38,39 The absence of a retinal break, which could allow migration of astrocytes/Muller cells into the vitreous cavity and onto the surface of the retina, and the short period of time for PVR development (14 days) in our model could explain the absence of glial cell contribution. Regardless, our results demonstrate that injection of RPE cells into the vitreous cavity can produce contractile cellular epiretinal membranes without astrocyte/Muller cell contribution. Furthermore, contraction of these membranes can lead to traction retinal detachments analogous to that observed in the early phases of human PVR. It will be interesting to know the specificity of RPE cells in inducing PVR, and future studies will examine whether other cell types, such as glial cells and/or macrophages, can replace or augment the PVR effect of RPE cells in the swine model.
In summary, we have created a new animal model of PVR by using the swine, a large animal that has an ocular structure similar to that in humans.
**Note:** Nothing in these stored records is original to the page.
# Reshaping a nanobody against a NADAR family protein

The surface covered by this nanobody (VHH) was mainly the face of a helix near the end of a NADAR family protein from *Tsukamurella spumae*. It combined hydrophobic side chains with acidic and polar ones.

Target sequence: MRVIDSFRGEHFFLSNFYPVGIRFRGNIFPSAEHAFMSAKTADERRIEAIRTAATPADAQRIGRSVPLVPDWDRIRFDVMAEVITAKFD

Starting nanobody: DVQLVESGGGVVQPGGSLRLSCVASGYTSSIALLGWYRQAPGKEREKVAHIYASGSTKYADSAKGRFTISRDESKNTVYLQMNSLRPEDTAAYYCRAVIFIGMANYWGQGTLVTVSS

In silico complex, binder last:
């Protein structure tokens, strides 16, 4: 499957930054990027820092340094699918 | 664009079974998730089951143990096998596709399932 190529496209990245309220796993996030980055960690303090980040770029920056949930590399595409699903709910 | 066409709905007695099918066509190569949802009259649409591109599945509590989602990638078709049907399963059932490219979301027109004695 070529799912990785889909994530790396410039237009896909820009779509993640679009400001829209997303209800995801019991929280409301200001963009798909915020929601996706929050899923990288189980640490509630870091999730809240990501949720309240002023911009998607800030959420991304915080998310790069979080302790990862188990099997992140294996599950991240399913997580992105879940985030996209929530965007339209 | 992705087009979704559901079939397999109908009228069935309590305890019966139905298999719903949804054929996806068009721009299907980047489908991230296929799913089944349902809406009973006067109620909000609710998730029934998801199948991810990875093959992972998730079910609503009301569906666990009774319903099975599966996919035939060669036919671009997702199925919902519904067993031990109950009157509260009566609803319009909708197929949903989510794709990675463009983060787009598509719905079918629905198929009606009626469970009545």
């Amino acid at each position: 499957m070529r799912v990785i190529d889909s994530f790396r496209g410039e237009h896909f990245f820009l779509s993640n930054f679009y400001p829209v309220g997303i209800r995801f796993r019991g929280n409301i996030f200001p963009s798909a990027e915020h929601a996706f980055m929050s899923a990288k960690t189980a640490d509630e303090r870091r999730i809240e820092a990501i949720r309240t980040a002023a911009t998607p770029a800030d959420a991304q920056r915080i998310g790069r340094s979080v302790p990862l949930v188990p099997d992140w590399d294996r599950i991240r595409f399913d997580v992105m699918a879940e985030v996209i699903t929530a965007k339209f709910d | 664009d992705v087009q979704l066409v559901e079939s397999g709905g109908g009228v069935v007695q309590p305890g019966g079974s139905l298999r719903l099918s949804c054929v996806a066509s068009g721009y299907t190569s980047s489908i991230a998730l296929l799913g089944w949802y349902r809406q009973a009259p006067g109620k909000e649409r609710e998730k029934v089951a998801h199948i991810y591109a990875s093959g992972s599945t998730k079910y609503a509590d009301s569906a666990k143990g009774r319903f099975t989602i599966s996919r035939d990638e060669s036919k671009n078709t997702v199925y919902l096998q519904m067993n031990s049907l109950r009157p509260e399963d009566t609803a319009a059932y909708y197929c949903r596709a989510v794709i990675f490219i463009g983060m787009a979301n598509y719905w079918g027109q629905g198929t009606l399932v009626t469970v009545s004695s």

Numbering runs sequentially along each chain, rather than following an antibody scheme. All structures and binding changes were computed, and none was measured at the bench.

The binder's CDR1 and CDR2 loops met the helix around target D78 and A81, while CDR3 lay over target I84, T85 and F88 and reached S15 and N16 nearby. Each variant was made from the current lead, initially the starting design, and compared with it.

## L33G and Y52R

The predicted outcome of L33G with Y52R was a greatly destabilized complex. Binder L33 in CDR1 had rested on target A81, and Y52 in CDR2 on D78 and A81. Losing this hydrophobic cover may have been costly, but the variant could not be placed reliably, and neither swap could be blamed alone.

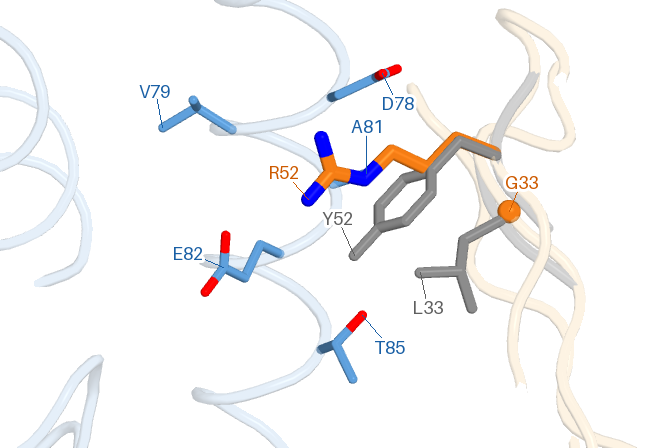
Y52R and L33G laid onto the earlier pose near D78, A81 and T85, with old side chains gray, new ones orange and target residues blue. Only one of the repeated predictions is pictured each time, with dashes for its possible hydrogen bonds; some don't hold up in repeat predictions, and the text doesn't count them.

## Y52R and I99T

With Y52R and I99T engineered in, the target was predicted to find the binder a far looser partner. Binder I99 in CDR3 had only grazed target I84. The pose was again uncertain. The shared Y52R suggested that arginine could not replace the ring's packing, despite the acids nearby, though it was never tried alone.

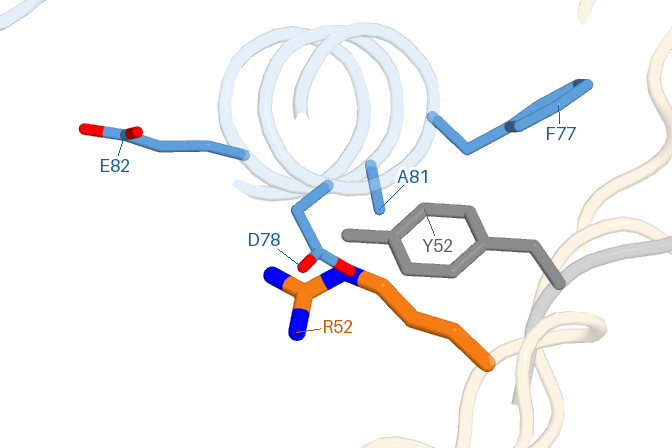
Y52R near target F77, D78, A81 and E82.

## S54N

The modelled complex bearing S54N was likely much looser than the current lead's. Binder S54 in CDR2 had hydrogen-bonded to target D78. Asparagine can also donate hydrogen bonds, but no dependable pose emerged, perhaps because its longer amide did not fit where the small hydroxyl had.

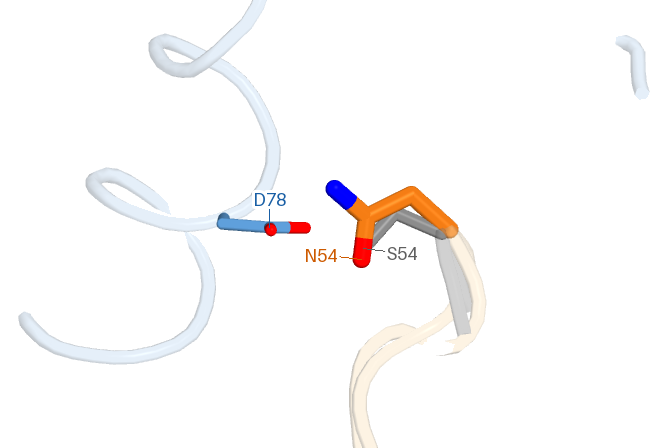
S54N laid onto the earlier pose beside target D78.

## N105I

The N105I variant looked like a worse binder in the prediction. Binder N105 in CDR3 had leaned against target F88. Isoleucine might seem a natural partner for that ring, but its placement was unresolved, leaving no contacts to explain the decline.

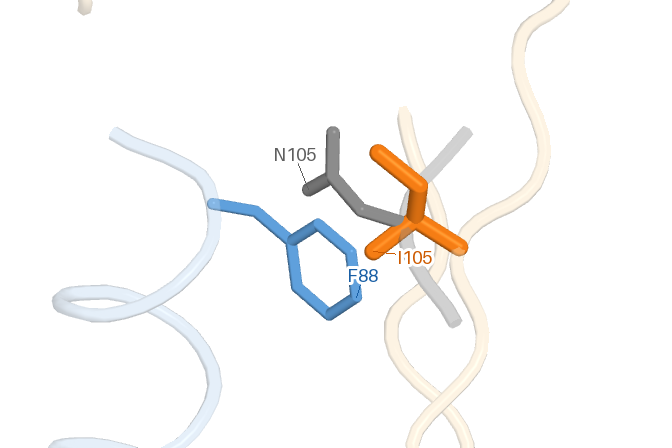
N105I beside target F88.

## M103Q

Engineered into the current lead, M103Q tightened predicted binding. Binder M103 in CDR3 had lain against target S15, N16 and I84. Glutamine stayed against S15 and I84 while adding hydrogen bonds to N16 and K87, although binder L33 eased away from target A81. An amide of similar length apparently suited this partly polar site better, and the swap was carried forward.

The model was created by the intravitreal injection of RPE cells, and our use of GFP+ RPE cells allowed us to trace the contribution of these cells to the epiretinal membranes responsible for PVR. We demonstrated that fibroblastic and myofibroblastic phenotypes can be derived from RPE cells and that they can form a contractile cellular membrane that results in localized, traction retinal detachments. This model may aid in understanding the pathophysiology of PVR, as well as provide a tool to test new therapeutic strategies to prevent the development of PVR in man.